ProdNet is a collection of models of economic Production Networks and their associated measures and functions. It can be used to perform and compare economic shock propagation simulations.

It is currently in development and functions may be broken, change, or be deleted. Before use contact the authors.

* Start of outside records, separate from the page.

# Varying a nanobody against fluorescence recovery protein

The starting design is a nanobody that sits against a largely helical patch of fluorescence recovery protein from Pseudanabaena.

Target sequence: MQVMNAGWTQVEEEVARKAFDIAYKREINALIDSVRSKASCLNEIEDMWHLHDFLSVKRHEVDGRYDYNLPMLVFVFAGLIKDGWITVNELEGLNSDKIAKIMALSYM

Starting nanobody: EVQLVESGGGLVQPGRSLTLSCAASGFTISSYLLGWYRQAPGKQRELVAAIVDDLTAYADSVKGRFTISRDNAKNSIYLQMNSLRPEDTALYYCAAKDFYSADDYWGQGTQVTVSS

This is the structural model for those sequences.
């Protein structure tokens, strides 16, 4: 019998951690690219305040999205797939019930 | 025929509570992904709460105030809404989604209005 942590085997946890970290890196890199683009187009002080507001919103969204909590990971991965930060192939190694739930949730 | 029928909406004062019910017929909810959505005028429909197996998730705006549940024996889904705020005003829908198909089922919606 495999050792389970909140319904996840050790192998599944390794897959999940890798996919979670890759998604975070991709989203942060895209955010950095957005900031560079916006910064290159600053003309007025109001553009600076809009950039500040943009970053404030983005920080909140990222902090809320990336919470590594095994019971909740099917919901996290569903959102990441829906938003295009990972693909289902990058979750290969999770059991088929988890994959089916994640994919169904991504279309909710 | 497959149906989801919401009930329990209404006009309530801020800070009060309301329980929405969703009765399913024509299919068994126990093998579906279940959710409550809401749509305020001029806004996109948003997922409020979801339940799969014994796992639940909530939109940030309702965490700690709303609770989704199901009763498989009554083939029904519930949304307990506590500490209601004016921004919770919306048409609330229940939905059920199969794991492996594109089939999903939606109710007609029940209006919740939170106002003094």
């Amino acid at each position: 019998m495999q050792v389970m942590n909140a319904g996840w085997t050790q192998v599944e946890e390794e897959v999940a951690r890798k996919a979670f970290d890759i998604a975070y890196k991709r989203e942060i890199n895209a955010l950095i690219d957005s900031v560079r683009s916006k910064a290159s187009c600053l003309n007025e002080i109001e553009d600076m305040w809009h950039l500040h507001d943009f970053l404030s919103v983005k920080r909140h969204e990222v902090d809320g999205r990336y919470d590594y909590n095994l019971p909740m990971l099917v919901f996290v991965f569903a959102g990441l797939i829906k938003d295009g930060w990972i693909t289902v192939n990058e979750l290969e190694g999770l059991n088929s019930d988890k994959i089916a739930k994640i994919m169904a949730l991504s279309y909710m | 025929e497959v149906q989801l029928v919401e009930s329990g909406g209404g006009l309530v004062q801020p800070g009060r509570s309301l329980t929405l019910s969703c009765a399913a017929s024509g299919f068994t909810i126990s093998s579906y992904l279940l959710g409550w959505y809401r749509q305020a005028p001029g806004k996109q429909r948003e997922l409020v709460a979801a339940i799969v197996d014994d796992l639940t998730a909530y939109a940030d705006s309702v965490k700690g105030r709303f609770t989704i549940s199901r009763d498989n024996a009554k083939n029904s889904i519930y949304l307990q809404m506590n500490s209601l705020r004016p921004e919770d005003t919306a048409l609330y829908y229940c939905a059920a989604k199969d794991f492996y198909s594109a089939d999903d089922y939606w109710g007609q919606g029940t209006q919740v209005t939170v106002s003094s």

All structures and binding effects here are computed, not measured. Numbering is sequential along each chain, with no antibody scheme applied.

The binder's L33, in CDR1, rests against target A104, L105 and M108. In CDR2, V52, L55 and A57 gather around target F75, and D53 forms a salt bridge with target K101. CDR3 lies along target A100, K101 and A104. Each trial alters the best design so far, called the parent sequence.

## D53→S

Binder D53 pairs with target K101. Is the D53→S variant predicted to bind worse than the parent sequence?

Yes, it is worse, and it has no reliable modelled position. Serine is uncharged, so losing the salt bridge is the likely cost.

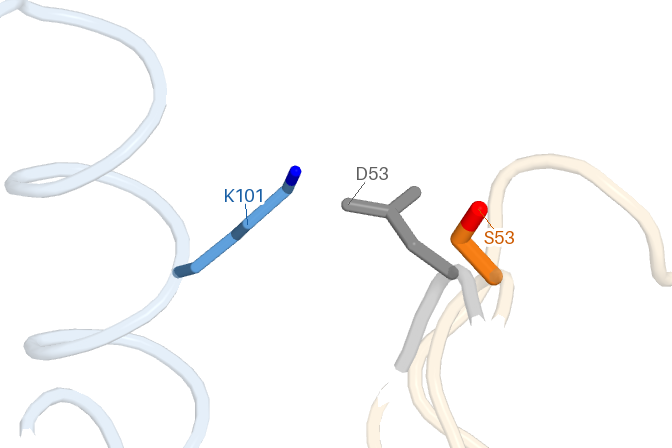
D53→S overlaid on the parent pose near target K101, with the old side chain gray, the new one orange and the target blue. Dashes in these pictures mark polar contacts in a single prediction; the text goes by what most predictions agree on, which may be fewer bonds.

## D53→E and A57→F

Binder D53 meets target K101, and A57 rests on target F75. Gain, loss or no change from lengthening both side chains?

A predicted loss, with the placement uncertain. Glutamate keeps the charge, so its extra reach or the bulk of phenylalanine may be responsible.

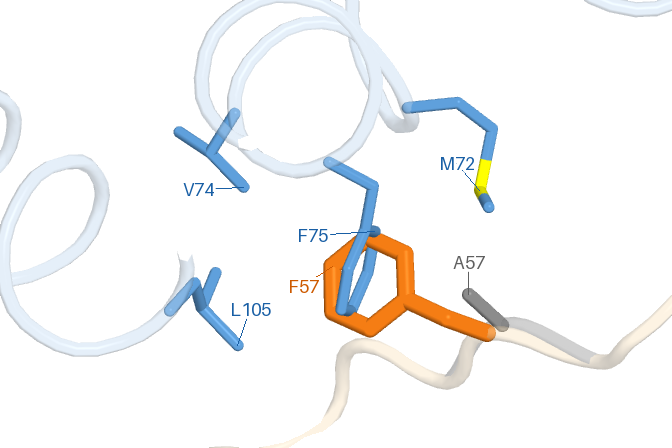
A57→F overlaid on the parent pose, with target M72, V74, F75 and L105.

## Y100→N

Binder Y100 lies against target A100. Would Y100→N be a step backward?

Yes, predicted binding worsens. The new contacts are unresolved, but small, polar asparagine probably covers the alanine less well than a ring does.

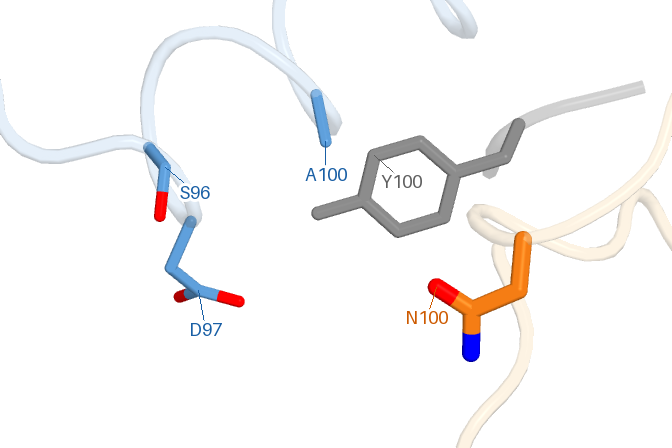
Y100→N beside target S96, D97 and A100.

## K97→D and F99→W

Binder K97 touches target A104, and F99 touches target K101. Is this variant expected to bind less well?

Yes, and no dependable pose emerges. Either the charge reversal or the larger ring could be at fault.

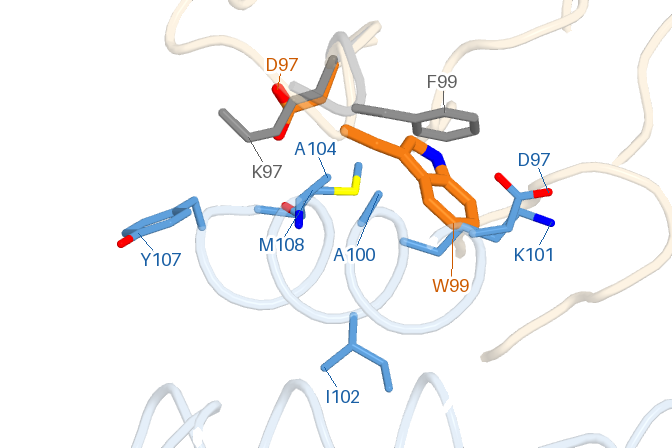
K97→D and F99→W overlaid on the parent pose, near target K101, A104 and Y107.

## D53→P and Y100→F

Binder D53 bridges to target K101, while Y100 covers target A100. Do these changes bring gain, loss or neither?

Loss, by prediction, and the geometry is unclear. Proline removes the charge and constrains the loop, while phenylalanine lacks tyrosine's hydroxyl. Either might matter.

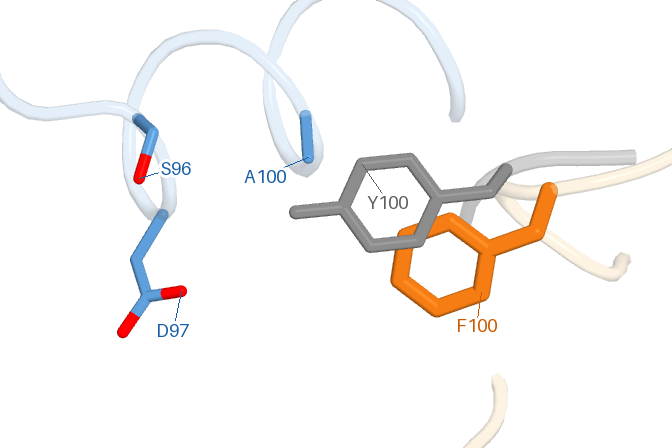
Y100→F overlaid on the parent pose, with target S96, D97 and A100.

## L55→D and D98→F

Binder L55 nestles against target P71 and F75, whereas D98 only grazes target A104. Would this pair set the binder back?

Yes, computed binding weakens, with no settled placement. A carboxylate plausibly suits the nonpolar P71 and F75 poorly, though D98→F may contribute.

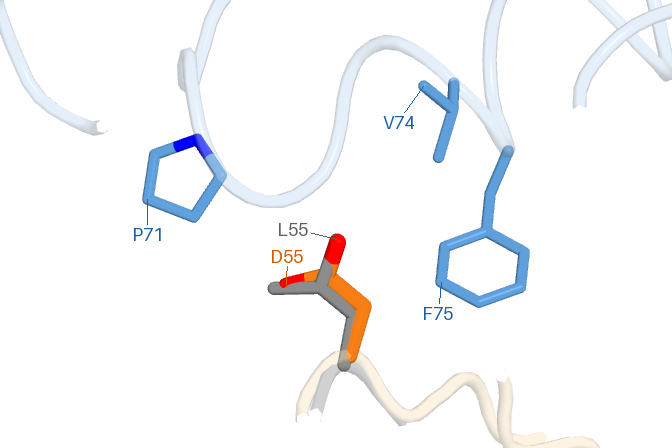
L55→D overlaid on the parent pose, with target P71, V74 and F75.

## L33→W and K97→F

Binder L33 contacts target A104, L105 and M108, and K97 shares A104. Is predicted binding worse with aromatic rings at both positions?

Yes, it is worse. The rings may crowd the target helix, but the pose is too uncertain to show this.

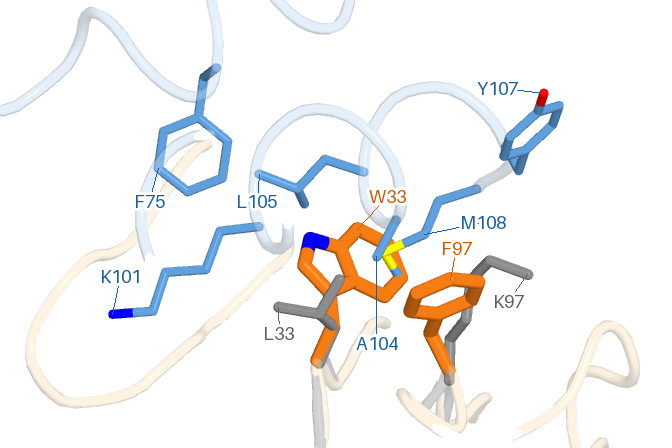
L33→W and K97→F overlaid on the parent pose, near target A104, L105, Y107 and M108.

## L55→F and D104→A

* Free software: GNU General Public License v3


Installation
------------
Install using:

.. code-block:: python

   pip install ProdNet

Usage
-----
Currently only the Per Bak models are fully implemented.
An example of how it can be used is the following. 
For more see the example notebooks in the examples folder.

.. code-block:: python

    import numpy as np
    import matplotlib.pyplot as plt
    from ProdNet import PerBak
    from ProdNet.lib import icdf
    import time

    # Select economy depth and width, and total number of iterations
    L = 1600
    T = 1000

    # Time performance for reference
    start = time.time()

    # Initialize simulation object
    model = PerBak(L, T)

    # Compute p, probability of demand "shock"
    model.set_final_demand()

    # Simulate
    model.simulate()

    # Print elapsed time
    print(time.time() - start)  # current best=37s

    # Plot Y distribution
    Y = np.sum(model.P, axis=(1, 2))
    x, p = icdf(Y)
    plt.scatter(x, p)
    plt.yscale('log')
    plt.xscale('log')
    plt.show()


Development
-----------
Please work on a feature branch and create a pull request to the development 
branch. If necessary to merge manually do so without fast forward:

.. code-block:: bash

    git merge --no-ff myfeature

To build a development environment run:

.. code-block:: bash

    python3 -m venv env 
    source env/bin/activate 
    pip install -e '.[dev]'

For testing:

.. code-block:: bash

    pytest --cov

Credits
-------
This is a project by `Leonardo Niccolò Ialongo <https://datasciencephd.eu/students/leonardo-niccol%C3%B2-ialongo/>`_ and `Davide Luzzati <https://www.santannapisa.it/it/davide-samuele-luzzati>`_, under 
the supervision of `Diego Garlaschelli <https://networks.imtlucca.it/members/diego>`_ and `Giorgio Fagiolo <https://www.santannapisa.it/en/giorgio-fagiolo>`_ .



=======
History
=======


0.0.2 (2023-12-02)
------------------

* First release with working ARIO model.

0.0.1 (2022-07-27)
------------------

* First release on PyPI. Per Bak models available but not thoroughly tested.